Faktor-faktor pencetus asma :
Infeksi virus saluran nafas : influenza
Pemajanan terhadap allergen tungau, debu rumah, bulu binatang.
Pemajanan terhadap iritan asap rokok, minyak wangi
Kegiatan jasmani
Ekspresi emosional takut, marah, frustasi.
Obat-obat aspirin, penyekat beta, anti inflamasi non-steroid.
Lingkungan kerja : uap zat kimia.
Polusi udara : asap rokok.
Pengawet makanan : sulfit.
Lain-lain misalnya haid, kehamilan, sinusitis.
4
V. Patogenesis
Asma ditandai dengan 3 kelainan utama pada bronkus yaitu bronkokonstriksi otot
bronkus, inflamasi mukosa, dan bertambahnya sekret yang berada di jalan nafas.

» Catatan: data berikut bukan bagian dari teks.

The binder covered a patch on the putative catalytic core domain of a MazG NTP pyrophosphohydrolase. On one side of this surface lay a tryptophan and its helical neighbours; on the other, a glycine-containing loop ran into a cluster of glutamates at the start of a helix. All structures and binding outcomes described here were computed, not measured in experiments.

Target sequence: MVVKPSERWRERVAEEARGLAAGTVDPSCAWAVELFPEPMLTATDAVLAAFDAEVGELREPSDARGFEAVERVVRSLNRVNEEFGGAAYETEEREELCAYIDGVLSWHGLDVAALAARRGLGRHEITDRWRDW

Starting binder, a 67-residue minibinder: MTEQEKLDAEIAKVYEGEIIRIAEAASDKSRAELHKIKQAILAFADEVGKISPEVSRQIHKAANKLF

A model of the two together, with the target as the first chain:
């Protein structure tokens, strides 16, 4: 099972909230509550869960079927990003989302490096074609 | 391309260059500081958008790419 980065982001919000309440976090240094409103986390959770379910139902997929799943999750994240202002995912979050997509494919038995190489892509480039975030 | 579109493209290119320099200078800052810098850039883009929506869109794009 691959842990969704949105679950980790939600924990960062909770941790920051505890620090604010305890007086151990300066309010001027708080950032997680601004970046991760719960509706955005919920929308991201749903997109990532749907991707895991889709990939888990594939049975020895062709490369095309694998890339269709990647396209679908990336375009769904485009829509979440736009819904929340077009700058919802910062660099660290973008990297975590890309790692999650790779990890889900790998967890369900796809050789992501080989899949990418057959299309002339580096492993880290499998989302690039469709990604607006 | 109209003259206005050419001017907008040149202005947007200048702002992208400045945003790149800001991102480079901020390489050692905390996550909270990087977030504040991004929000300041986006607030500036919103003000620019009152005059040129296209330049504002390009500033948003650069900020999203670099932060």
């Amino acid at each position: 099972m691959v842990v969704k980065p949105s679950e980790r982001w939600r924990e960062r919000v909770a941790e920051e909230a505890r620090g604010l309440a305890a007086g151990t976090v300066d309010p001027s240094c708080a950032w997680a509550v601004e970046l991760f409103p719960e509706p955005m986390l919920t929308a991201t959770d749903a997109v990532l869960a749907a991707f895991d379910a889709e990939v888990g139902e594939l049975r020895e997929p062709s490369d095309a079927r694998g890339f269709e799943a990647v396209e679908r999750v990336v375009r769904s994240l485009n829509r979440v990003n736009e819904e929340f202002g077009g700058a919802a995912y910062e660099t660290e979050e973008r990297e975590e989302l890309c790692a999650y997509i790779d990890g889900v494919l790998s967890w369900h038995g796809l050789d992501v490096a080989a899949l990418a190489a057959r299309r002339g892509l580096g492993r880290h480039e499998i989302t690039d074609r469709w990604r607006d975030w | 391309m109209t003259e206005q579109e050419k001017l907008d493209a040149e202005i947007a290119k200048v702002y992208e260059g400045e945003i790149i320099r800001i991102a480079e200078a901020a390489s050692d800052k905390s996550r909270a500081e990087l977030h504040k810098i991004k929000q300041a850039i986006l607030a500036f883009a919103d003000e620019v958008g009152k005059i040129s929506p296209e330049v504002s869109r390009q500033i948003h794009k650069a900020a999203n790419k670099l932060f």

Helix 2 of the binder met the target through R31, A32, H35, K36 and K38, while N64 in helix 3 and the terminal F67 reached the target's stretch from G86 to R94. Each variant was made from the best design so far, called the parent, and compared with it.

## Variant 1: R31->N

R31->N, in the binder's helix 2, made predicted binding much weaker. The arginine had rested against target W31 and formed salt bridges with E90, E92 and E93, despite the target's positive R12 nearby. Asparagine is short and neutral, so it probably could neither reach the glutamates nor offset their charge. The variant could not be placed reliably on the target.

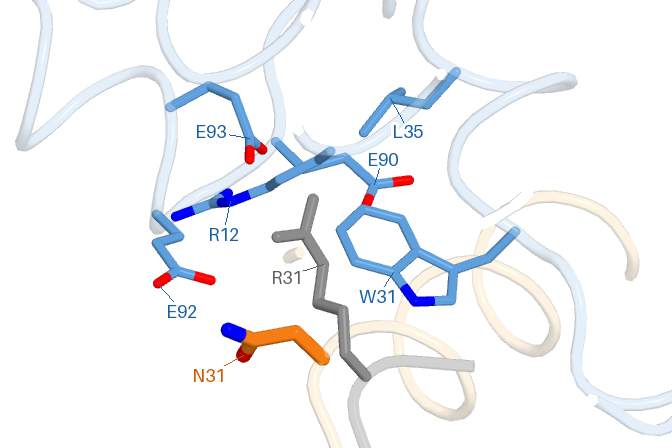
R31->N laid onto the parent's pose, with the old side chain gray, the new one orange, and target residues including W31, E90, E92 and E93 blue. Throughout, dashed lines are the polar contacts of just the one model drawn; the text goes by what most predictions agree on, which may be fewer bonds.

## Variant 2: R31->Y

Pada asma ekstrinsik, alergen menimbulkan reaksi yang hebat pada mukosa bronkus
yang mengakibatkan konstriksi otot polos, hiperemia, serta sekresi lendir yang tebal.
Mekanisme terjadinya reaksi ini telah diketahui dengan baik, walaupun sangat rumit.
Penderita yang telah disensitisasi terhadap satu bentuk alergen yang spesifik, akan membuat
antibodi terhadap alergen yang dihirup itu. Antibodi ini merupakan imunoglobulin jenis IgE.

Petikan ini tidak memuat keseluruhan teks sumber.